The first flaw is CVE-2022-27510, fixed on November 8. It’s an authentication bypass that affects both Citrix products. An attacker could exploit it to gain unauthorized access to the device, perform remote desktop takeover, or bypass the login brute force protection.
The second bug is tracked as CVE-2022-27518, disclosed and patched on December 13. It allows unauthenticated attackers to perform remote command execution on vulnerable devices and take control of them.
Threat actors had already been exploiting CVE-2022-27518 when Citrix published a security update to fix it.
Today, researchers at NCC Group’s Fox IT team report that while most public-facing Citrix endpoints have been updated to a safe version, thousands remain vulnerable to attacks.
Finding vulnerable versions
Fox IT analysts scanned the web on November 11, 2022, and found a total of 28,000 Citrix servers online.
To determine how many of the exposed ones are vulnerable to the two flaws, the researchers had to learn their version number, which was not included in the HTTP response from the servers.
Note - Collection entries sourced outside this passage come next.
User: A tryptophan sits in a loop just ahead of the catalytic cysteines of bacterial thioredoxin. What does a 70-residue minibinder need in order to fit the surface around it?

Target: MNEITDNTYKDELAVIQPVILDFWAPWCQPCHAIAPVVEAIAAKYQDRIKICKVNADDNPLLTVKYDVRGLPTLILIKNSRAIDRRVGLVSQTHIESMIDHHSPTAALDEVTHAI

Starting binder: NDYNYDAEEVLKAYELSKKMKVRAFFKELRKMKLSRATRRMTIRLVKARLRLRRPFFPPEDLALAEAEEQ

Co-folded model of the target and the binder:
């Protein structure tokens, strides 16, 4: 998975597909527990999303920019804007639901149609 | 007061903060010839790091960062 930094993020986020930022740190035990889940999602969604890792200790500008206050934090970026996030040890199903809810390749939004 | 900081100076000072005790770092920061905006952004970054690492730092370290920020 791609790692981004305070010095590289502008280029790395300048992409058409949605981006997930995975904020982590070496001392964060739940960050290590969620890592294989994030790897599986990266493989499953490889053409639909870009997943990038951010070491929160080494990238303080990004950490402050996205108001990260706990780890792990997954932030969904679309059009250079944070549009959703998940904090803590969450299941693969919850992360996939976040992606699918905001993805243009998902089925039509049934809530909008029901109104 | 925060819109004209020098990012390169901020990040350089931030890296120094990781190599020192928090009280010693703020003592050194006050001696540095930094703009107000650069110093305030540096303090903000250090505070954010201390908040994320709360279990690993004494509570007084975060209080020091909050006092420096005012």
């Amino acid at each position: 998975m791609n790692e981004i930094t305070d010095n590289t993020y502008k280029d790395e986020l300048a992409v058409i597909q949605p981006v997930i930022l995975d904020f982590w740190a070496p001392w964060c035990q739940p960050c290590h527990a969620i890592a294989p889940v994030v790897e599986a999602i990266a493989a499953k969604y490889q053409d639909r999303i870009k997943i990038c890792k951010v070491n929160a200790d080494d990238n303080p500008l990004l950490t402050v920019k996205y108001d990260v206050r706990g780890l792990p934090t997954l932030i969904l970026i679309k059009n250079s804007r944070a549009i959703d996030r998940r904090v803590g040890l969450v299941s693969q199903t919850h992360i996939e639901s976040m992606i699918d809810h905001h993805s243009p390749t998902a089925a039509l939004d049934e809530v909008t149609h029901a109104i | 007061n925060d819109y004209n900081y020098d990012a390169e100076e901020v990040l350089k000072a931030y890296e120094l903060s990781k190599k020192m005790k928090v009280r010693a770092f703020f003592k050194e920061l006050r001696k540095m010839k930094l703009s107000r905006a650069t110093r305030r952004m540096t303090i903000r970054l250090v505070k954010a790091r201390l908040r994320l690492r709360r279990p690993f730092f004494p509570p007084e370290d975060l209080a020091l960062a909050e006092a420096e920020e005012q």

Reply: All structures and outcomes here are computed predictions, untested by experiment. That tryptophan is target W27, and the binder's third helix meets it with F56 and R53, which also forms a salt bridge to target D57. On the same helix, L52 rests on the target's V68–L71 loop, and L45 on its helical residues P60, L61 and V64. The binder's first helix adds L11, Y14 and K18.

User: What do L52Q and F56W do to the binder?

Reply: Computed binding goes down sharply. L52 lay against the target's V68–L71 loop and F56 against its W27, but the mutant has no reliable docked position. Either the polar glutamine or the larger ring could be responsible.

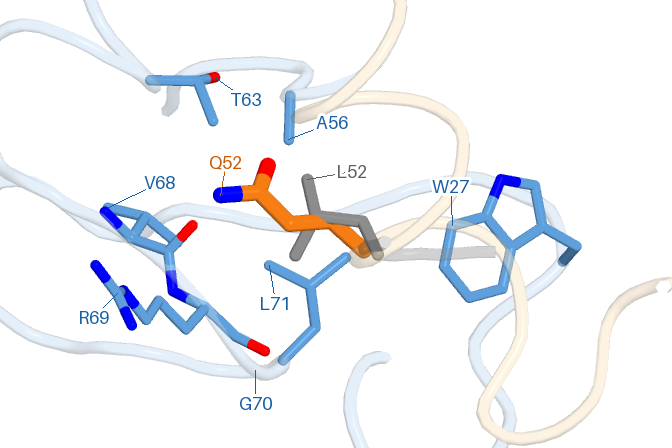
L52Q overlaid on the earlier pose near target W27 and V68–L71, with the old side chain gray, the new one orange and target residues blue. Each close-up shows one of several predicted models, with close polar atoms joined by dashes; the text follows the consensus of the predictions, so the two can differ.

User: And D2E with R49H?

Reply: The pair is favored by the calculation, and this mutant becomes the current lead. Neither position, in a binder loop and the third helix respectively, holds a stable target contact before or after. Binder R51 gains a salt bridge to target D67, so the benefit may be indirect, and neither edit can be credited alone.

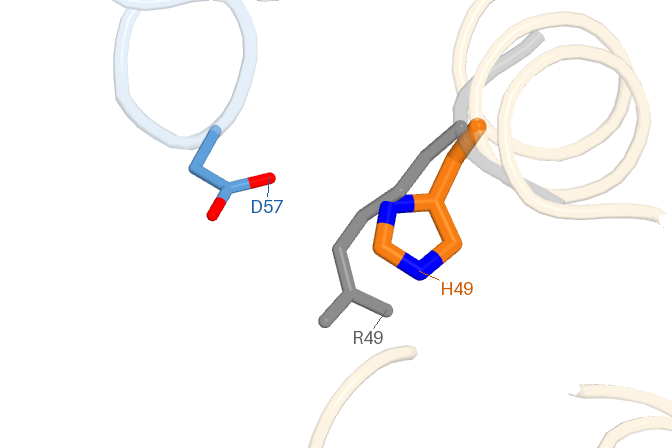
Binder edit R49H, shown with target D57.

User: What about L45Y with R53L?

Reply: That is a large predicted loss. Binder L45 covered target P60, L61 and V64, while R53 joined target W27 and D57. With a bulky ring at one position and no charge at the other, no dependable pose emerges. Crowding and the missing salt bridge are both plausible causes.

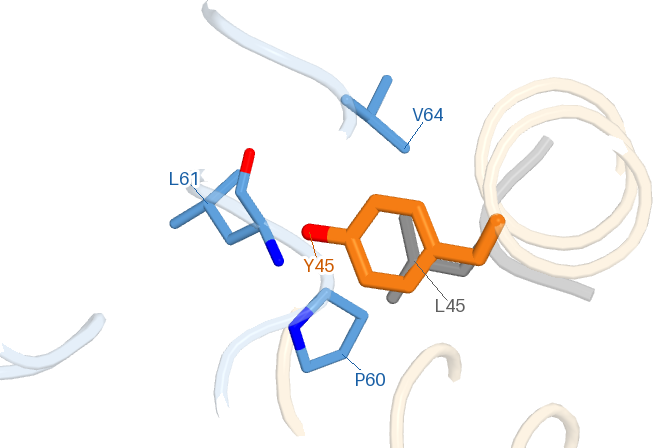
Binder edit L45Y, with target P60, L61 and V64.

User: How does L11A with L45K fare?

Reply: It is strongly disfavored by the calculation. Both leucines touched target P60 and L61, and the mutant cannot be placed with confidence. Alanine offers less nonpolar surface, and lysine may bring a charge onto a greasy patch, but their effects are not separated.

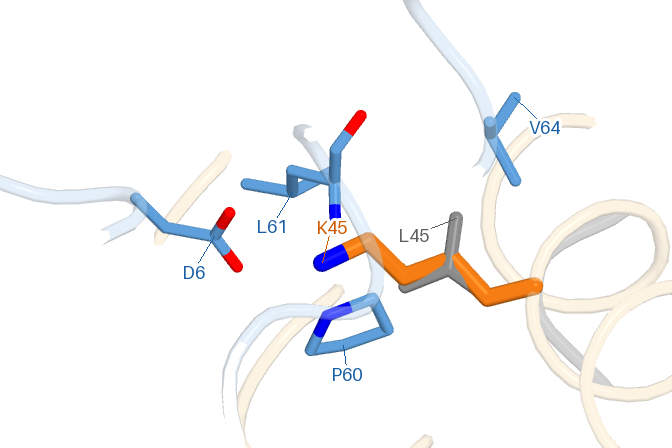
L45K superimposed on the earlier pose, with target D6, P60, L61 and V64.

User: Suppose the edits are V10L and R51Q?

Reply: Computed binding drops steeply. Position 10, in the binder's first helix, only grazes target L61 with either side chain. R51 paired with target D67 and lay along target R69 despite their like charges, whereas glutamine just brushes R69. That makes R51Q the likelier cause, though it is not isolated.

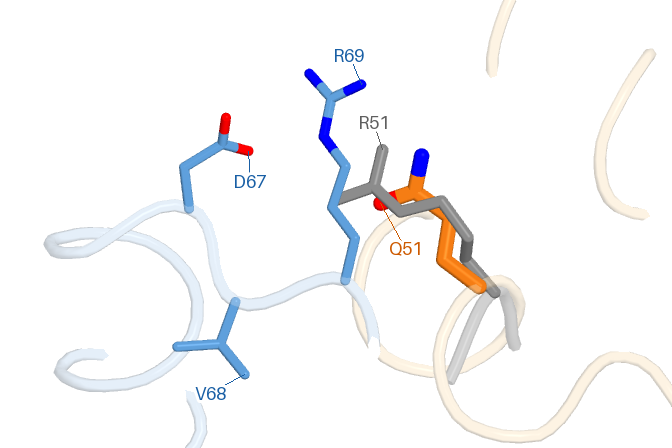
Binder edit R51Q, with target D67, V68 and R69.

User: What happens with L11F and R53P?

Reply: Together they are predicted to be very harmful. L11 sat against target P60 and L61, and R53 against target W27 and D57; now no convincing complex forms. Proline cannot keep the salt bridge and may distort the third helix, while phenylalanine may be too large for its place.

Nevertheless, the responses carried MD5 hash-like parameters that could be used for matching them to Citrix ADC and Gateway product versions.
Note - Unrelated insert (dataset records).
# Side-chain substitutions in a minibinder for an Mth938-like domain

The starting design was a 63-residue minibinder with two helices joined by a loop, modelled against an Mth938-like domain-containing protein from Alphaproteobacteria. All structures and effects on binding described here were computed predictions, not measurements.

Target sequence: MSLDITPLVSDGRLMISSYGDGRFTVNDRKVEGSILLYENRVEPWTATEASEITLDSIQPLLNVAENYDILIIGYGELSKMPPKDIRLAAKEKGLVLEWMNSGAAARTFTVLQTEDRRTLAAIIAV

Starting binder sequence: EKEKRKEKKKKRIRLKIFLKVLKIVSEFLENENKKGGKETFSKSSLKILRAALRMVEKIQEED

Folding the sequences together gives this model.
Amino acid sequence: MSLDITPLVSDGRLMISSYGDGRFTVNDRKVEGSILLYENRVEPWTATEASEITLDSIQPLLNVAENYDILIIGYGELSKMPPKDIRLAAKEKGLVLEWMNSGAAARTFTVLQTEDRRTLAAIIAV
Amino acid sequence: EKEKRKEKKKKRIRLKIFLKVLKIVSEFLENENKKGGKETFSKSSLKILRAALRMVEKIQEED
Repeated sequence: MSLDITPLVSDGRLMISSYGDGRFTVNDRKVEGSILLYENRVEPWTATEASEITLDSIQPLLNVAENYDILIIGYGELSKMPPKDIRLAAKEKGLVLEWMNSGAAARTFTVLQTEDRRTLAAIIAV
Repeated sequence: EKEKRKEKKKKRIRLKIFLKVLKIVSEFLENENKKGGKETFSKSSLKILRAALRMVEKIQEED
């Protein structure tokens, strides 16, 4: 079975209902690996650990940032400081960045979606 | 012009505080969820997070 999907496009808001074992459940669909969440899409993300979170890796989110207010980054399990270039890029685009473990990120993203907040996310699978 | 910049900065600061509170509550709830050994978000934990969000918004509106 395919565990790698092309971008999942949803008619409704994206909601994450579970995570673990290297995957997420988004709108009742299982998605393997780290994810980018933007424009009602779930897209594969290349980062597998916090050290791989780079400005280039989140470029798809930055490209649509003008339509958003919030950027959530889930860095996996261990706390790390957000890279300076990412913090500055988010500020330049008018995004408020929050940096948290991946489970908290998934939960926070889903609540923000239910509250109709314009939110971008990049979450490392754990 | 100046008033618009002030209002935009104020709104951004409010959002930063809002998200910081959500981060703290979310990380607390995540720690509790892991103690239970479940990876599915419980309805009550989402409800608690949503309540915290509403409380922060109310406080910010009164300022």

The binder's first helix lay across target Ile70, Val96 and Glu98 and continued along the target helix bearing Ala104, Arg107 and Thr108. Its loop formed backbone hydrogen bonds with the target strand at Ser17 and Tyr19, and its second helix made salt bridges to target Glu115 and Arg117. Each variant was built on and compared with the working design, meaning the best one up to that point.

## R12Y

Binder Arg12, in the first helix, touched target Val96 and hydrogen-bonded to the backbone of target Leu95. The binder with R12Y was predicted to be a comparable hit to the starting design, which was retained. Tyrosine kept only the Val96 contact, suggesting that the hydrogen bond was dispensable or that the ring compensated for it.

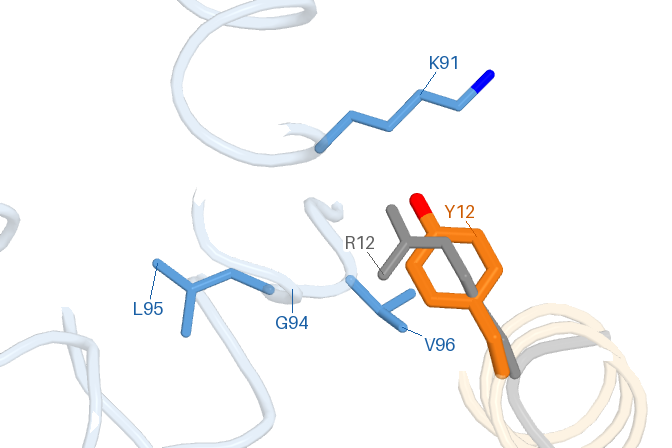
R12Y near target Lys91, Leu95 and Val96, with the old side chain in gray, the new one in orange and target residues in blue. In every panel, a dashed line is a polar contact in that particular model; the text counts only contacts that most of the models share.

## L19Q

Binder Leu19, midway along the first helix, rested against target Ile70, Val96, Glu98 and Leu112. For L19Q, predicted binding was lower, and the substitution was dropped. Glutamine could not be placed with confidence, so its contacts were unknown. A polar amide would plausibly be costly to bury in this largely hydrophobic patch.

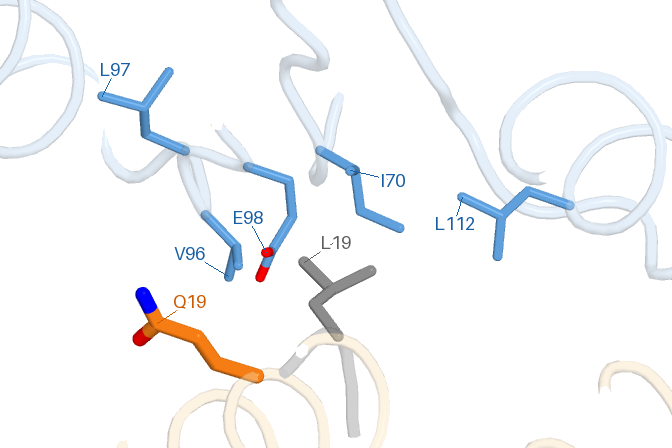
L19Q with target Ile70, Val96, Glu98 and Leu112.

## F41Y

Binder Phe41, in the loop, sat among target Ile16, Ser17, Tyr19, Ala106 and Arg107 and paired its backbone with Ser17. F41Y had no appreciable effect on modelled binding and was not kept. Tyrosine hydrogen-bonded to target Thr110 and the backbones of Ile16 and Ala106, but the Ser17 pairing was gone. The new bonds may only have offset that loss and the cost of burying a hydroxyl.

Hence, the team downloaded and deployed all Citrix ADC versions they could source from Citrix, Google Cloud Marketplace, AWS, and Azure on VMs and matched hashes to versions.
For the hashes that could not be matched with the versions sourced, the researchers resorted to figuring out the build date and deducing their version number based on that.
This further reduced the number of unknown versions (orphan hashes), but in general, most hashes had been coupled to specific product versions.
Thousands of vulnerable Citrix servers
The final results are summarized in the following graph, indicating that as of December 28, 2022, the majority is on version 13.0-88.14, which is unaffected by the two security issues.
The second most popular version was 12.1-65.21, vulnerable to CVE-2022-27518 if certain conditions are met, was running on 3,500 endpoints.
The requirements for these machines to be exploitable ask for the use of SAML SP or IdP configurations, meaning that not all 3,500 systems were vulnerable to CVE-2022-27518.
Then there are over 1,000 servers vulnerable to CVE-2022-27510 and approximately 3,000 endpoints potentially vulnerable to both critical bugs.
The detections that return hashes with unknown Citrix version numbers come in third place, counting over 3,500 servers, which may or may not be vulnerable to either flaw.
Regarding the patching speed, the United States, Germany, Canada, Australia, and Switzerland responded quickly to the publication of the relevant security advisories.
The Fox IT team hopes its blog will help raise awareness on Citrix administrators who are yet to apply the security updates for the recent critical flaws, with the statistics highlighting there’s still much work that remains to be done to close all security gaps.